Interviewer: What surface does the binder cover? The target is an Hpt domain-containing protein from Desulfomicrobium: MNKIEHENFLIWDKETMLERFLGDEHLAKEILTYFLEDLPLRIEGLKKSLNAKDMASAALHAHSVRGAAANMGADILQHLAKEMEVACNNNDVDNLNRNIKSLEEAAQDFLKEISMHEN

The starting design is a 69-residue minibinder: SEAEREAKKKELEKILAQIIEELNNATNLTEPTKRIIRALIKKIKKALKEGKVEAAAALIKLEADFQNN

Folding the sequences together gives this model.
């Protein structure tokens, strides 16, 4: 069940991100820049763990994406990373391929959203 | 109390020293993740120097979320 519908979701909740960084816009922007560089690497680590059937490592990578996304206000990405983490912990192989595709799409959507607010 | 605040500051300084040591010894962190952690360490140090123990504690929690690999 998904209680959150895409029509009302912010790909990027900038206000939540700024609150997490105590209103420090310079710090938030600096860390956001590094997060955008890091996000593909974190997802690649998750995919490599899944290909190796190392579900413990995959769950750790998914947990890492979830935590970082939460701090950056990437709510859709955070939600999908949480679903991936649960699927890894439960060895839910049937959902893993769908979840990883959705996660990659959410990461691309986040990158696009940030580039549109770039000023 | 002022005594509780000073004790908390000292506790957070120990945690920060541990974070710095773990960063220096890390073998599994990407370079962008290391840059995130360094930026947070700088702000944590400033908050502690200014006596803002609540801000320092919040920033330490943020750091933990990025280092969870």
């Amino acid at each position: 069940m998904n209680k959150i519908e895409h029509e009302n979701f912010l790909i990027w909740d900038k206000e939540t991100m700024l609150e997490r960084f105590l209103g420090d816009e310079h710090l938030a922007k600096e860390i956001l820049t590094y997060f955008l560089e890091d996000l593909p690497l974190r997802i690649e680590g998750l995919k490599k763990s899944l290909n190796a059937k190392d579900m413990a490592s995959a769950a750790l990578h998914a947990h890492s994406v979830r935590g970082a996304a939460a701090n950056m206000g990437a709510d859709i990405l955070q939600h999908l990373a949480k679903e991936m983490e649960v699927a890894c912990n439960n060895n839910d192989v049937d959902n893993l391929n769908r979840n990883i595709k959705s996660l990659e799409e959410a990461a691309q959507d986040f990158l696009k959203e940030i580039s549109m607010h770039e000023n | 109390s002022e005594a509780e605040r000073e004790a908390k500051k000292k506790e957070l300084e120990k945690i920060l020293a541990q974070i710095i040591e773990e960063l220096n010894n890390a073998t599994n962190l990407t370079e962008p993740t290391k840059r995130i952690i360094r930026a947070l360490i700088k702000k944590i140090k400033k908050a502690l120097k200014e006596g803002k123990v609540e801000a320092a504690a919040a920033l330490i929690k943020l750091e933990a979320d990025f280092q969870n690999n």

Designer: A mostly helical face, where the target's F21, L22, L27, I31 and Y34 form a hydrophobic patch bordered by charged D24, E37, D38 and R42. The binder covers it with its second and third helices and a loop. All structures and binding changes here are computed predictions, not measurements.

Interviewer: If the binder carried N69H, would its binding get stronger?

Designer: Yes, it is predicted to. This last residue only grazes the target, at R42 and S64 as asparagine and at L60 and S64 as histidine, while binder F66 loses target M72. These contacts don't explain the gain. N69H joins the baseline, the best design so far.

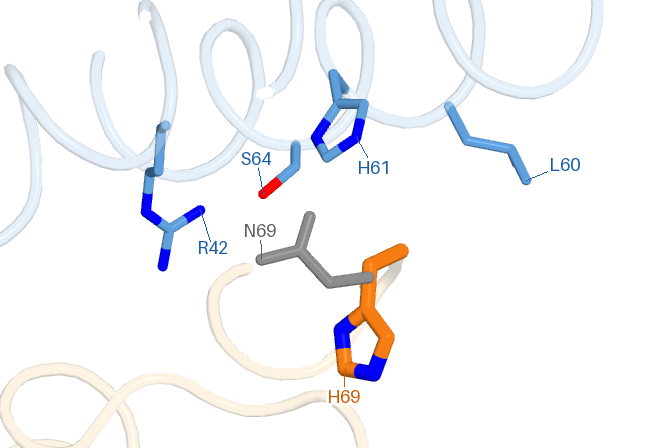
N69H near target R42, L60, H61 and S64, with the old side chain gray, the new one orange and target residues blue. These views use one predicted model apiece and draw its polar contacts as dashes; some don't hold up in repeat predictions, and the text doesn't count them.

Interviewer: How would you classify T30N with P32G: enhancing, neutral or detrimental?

※ ※ ※

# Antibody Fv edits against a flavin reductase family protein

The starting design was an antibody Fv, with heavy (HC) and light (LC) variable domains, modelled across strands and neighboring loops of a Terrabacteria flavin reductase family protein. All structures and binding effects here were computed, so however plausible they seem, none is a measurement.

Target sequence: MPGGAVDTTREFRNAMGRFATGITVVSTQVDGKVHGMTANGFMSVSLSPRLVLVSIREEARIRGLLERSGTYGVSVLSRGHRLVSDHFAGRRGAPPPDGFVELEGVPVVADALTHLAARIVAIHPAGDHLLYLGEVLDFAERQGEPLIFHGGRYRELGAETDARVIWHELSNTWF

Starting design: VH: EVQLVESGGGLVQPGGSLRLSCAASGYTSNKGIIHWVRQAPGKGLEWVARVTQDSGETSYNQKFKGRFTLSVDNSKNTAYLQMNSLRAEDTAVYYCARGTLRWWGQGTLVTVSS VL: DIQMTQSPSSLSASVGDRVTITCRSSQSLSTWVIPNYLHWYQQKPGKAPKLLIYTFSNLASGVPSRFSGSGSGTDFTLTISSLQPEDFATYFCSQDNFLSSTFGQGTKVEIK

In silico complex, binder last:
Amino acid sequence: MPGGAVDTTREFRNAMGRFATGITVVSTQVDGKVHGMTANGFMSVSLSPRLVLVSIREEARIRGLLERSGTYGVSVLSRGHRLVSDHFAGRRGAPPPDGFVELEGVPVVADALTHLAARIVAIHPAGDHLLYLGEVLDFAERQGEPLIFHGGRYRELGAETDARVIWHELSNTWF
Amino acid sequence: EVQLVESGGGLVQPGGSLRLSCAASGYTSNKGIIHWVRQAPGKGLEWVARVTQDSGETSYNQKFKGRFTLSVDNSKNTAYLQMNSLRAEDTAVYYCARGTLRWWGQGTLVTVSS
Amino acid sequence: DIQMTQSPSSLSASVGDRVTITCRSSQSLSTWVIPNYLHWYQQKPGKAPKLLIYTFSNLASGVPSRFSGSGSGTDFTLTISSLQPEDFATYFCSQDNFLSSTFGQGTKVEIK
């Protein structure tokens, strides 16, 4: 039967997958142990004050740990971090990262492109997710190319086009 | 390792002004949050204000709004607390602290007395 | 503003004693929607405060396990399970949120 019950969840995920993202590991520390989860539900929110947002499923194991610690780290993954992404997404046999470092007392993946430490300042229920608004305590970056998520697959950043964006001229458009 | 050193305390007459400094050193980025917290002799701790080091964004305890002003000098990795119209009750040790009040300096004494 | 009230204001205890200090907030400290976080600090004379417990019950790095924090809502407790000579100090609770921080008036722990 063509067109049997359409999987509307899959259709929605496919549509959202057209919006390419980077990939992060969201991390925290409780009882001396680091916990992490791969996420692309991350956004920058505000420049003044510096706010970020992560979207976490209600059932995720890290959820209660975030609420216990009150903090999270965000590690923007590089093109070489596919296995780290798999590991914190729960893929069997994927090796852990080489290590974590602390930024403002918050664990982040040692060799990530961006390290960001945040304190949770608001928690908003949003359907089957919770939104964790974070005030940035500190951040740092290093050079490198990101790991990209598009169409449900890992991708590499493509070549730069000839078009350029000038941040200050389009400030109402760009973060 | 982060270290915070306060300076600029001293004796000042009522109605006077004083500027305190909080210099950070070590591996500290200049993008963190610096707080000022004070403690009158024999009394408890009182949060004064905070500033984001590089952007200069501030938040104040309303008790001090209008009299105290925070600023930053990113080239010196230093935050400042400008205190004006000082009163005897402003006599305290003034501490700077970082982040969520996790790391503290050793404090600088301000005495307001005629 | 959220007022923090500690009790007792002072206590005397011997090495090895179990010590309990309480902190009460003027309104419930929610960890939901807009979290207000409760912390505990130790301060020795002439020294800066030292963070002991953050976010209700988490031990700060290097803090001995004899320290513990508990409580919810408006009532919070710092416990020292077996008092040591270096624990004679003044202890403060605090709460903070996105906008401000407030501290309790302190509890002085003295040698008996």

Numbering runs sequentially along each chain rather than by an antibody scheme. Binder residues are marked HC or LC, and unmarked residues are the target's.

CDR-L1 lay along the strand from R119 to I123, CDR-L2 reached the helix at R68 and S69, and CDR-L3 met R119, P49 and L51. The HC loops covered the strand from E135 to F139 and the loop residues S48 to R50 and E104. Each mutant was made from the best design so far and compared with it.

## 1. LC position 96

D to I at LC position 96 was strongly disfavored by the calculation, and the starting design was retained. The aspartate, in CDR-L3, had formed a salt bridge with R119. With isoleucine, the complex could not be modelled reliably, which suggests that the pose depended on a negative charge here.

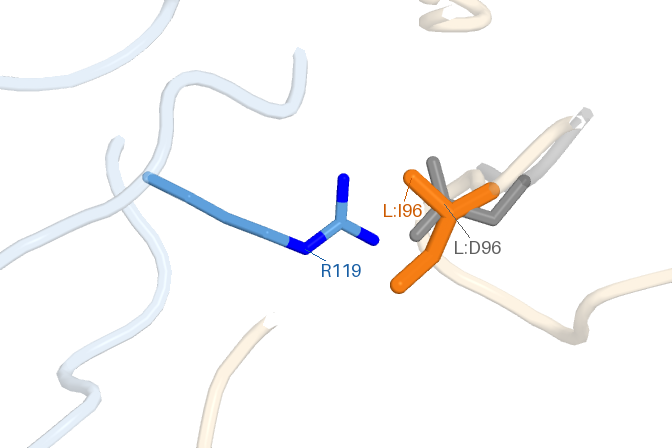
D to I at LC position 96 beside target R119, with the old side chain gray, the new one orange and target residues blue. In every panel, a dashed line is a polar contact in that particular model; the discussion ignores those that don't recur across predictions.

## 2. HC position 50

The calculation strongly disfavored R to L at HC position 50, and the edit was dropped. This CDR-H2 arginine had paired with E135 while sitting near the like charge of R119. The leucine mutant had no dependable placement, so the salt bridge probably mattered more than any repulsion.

※ ※ ※

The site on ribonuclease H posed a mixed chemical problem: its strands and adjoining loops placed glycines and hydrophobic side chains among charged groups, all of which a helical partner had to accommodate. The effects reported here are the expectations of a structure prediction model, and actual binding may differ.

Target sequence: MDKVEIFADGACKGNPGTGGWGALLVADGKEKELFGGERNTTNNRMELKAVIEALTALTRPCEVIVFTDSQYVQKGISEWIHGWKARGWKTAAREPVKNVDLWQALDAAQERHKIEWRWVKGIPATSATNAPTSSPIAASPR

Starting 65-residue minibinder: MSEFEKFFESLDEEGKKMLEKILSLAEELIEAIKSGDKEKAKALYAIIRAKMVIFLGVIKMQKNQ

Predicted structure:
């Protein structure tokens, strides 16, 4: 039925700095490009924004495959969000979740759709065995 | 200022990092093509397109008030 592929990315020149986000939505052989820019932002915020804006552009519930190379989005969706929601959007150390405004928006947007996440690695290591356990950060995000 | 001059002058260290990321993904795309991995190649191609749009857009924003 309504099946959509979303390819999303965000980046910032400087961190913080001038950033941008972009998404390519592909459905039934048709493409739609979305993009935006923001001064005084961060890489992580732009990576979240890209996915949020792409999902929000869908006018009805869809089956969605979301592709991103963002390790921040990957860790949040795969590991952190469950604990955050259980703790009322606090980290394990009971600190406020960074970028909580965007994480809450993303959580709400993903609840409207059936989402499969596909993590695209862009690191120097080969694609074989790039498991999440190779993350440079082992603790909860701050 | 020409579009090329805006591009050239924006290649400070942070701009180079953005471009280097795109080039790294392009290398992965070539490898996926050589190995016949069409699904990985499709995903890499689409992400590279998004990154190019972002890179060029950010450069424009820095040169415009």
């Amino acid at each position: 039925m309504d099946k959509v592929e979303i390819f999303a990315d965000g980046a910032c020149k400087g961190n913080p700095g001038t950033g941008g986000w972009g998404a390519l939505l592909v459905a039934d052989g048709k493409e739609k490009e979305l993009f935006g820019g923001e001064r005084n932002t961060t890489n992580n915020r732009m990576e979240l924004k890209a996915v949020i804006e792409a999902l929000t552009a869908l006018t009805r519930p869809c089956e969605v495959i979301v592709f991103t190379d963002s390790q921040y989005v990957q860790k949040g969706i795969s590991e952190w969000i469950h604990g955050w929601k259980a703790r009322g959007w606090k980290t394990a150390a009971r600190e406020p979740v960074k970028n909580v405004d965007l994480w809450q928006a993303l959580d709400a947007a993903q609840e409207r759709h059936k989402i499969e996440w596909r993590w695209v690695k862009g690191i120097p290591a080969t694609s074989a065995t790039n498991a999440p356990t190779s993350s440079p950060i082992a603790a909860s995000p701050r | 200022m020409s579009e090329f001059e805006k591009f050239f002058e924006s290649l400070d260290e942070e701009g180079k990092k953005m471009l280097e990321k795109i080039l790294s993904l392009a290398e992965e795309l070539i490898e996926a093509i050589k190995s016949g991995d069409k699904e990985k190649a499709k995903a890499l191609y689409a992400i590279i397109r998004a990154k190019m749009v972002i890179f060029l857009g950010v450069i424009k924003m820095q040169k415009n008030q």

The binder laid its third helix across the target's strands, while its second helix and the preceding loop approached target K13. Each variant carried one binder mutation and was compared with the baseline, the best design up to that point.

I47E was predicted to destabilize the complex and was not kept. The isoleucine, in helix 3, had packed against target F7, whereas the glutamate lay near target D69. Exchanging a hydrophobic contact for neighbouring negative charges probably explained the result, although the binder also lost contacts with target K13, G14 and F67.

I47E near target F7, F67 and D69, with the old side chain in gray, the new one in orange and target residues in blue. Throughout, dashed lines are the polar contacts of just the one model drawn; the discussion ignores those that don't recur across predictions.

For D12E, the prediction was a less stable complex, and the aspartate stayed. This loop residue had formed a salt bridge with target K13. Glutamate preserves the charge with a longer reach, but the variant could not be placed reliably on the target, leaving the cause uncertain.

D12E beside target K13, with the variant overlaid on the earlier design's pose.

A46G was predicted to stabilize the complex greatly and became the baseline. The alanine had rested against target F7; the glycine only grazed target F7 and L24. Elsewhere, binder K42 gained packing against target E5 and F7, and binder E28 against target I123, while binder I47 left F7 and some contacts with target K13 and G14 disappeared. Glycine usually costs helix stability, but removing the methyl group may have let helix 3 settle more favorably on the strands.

※ ※ ※

■ WHAT THE EXERCISE ASKS: Using the entries above, say how many lines include the word "Designer", with no other output.

■ RESPONSE BELOW: 2